Task details
Leaving the pictures out, transcribe the records below exactly.

>>>

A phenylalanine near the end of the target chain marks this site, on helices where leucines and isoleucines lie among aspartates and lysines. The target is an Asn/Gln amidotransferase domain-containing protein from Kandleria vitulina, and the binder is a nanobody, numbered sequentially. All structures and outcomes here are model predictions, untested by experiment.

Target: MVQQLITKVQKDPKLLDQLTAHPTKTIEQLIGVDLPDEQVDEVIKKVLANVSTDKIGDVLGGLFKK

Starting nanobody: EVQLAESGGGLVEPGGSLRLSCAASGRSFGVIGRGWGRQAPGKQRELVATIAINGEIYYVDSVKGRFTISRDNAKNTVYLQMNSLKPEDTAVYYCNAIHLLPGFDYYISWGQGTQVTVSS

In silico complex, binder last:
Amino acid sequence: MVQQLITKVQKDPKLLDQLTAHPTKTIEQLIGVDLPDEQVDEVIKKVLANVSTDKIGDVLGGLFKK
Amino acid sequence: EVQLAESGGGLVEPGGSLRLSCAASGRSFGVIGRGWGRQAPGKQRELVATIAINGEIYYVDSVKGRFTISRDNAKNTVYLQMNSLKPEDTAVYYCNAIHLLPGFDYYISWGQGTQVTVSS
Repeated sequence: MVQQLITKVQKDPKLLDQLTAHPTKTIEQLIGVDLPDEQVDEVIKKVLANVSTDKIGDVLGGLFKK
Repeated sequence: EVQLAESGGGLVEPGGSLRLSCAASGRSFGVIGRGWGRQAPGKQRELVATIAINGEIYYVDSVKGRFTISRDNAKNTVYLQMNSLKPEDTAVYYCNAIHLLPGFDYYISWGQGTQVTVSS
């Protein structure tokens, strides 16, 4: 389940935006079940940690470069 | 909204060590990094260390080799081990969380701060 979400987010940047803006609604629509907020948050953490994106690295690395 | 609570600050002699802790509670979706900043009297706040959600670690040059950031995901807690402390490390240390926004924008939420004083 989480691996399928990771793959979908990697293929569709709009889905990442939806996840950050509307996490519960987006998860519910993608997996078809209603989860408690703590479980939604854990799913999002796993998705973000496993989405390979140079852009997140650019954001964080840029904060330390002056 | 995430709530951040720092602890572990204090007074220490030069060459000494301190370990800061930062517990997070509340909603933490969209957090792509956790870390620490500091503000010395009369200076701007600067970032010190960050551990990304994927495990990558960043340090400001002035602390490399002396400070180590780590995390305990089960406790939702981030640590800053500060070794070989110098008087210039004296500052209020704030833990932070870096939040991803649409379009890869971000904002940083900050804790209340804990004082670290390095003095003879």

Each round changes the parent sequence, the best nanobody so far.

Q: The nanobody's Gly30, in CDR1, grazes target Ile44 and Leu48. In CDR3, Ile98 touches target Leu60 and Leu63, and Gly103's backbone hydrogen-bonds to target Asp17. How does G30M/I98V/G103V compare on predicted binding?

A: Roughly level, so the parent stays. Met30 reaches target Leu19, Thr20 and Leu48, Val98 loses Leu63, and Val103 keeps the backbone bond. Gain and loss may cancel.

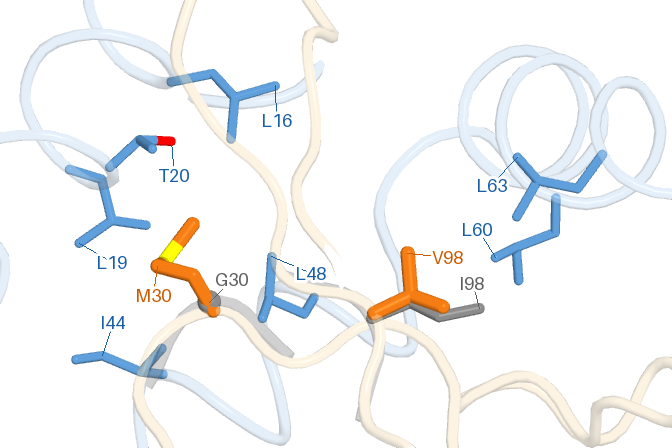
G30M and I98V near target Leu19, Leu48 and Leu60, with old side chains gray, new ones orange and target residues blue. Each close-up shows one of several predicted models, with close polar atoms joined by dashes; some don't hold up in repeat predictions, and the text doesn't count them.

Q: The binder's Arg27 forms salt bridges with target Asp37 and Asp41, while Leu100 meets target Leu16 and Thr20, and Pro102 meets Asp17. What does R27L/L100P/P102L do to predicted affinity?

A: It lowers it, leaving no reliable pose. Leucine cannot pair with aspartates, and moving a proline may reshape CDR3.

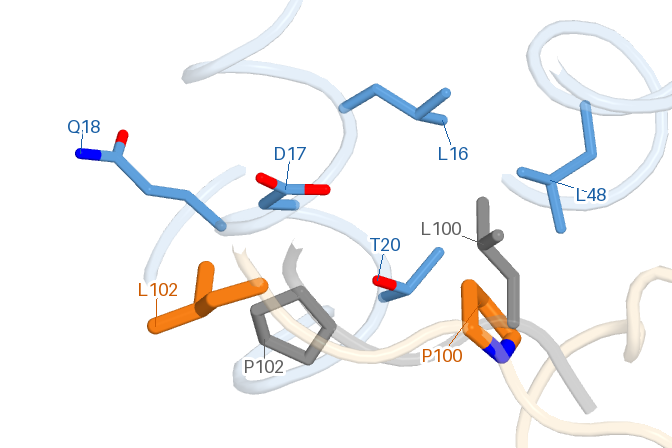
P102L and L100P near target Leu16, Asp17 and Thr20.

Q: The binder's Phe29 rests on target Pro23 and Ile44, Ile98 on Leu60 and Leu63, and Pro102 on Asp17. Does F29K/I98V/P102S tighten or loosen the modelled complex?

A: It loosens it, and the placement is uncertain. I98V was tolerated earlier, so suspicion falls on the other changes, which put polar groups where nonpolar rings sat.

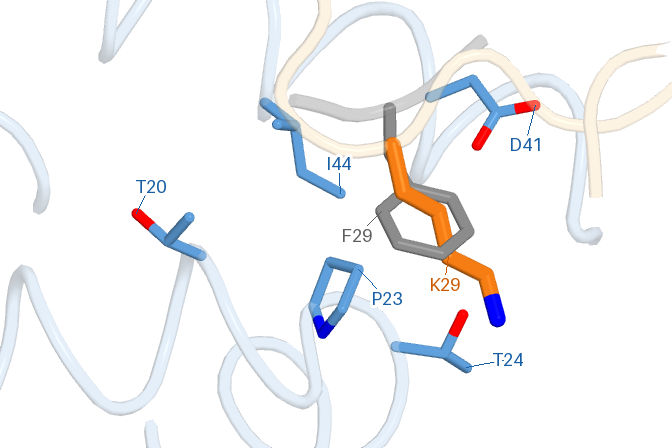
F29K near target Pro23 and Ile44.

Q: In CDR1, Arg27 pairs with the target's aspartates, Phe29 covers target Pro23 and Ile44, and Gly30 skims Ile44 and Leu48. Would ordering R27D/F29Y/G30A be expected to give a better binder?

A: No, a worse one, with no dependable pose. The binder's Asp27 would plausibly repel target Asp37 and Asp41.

<<<

Solution for this task
A phenylalanine near the end of the target chain marks this site, on helices where leucines and isoleucines lie among aspartates and lysines. The target is an Asn/Gln amidotransferase domain-containing protein from Kandleria vitulina, and the binder is a nanobody, numbered sequentially. All structures and outcomes here are model predictions, untested by experiment.

Target: MVQQLITKVQKDPKLLDQLTAHPTKTIEQLIGVDLPDEQVDEVIKKVLANVSTDKIGDVLGGLFKK

Starting nanobody: EVQLAESGGGLVEPGGSLRLSCAASGRSFGVIGRGWGRQAPGKQRELVATIAINGEIYYVDSVKGRFTISRDNAKNTVYLQMNSLKPEDTAVYYCNAIHLLPGFDYYISWGQGTQVTVSS

In silico complex, binder last:
Amino acid sequence: MVQQLITKVQKDPKLLDQLTAHPTKTIEQLIGVDLPDEQVDEVIKKVLANVSTDKIGDVLGGLFKK
Amino acid sequence: EVQLAESGGGLVEPGGSLRLSCAASGRSFGVIGRGWGRQAPGKQRELVATIAINGEIYYVDSVKGRFTISRDNAKNTVYLQMNSLKPEDTAVYYCNAIHLLPGFDYYISWGQGTQVTVSS
Repeated sequence: MVQQLITKVQKDPKLLDQLTAHPTKTIEQLIGVDLPDEQVDEVIKKVLANVSTDKIGDVLGGLFKK
Repeated sequence: EVQLAESGGGLVEPGGSLRLSCAASGRSFGVIGRGWGRQAPGKQRELVATIAINGEIYYVDSVKGRFTISRDNAKNTVYLQMNSLKPEDTAVYYCNAIHLLPGFDYYISWGQGTQVTVSS
């Protein structure tokens, strides 16, 4: 389940935006079940940690470069 | 909204060590990094260390080799081990969380701060 979400987010940047803006609604629509907020948050953490994106690295690395 | 609570600050002699802790509670979706900043009297706040959600670690040059950031995901807690402390490390240390926004924008939420004083 989480691996399928990771793959979908990697293929569709709009889905990442939806996840950050509307996490519960987006998860519910993608997996078809209603989860408690703590479980939604854990799913999002796993998705973000496993989405390979140079852009997140650019954001964080840029904060330390002056 | 995430709530951040720092602890572990204090007074220490030069060459000494301190370990800061930062517990997070509340909603933490969209957090792509956790870390620490500091503000010395009369200076701007600067970032010190960050551990990304994927495990990558960043340090400001002035602390490399002396400070180590780590995390305990089960406790939702981030640590800053500060070794070989110098008087210039004296500052209020704030833990932070870096939040991803649409379009890869971000904002940083900050804790209340804990004082670290390095003095003879």

Each round changes the parent sequence, the best nanobody so far.

Q: The nanobody's Gly30, in CDR1, grazes target Ile44 and Leu48. In CDR3, Ile98 touches target Leu60 and Leu63, and Gly103's backbone hydrogen-bonds to target Asp17. How does G30M/I98V/G103V compare on predicted binding?

A: Roughly level, so the parent stays. Met30 reaches target Leu19, Thr20 and Leu48, Val98 loses Leu63, and Val103 keeps the backbone bond. Gain and loss may cancel.

G30M and I98V near target Leu19, Leu48 and Leu60, with old side chains gray, new ones orange and target residues blue. Each close-up shows one of several predicted models, with close polar atoms joined by dashes; some don't hold up in repeat predictions, and the text doesn't count them.

Q: The binder's Arg27 forms salt bridges with target Asp37 and Asp41, while Leu100 meets target Leu16 and Thr20, and Pro102 meets Asp17. What does R27L/L100P/P102L do to predicted affinity?

A: It lowers it, leaving no reliable pose. Leucine cannot pair with aspartates, and moving a proline may reshape CDR3.

P102L and L100P near target Leu16, Asp17 and Thr20.

Q: The binder's Phe29 rests on target Pro23 and Ile44, Ile98 on Leu60 and Leu63, and Pro102 on Asp17. Does F29K/I98V/P102S tighten or loosen the modelled complex?

A: It loosens it, and the placement is uncertain. I98V was tolerated earlier, so suspicion falls on the other changes, which put polar groups where nonpolar rings sat.

F29K near target Pro23 and Ile44.

Q: In CDR1, Arg27 pairs with the target's aspartates, Phe29 covers target Pro23 and Ile44, and Gly30 skims Ile44 and Leu48. Would ordering R27D/F29Y/G30A be expected to give a better binder?

A: No, a worse one, with no dependable pose. The binder's Asp27 would plausibly repel target Asp37 and Asp41.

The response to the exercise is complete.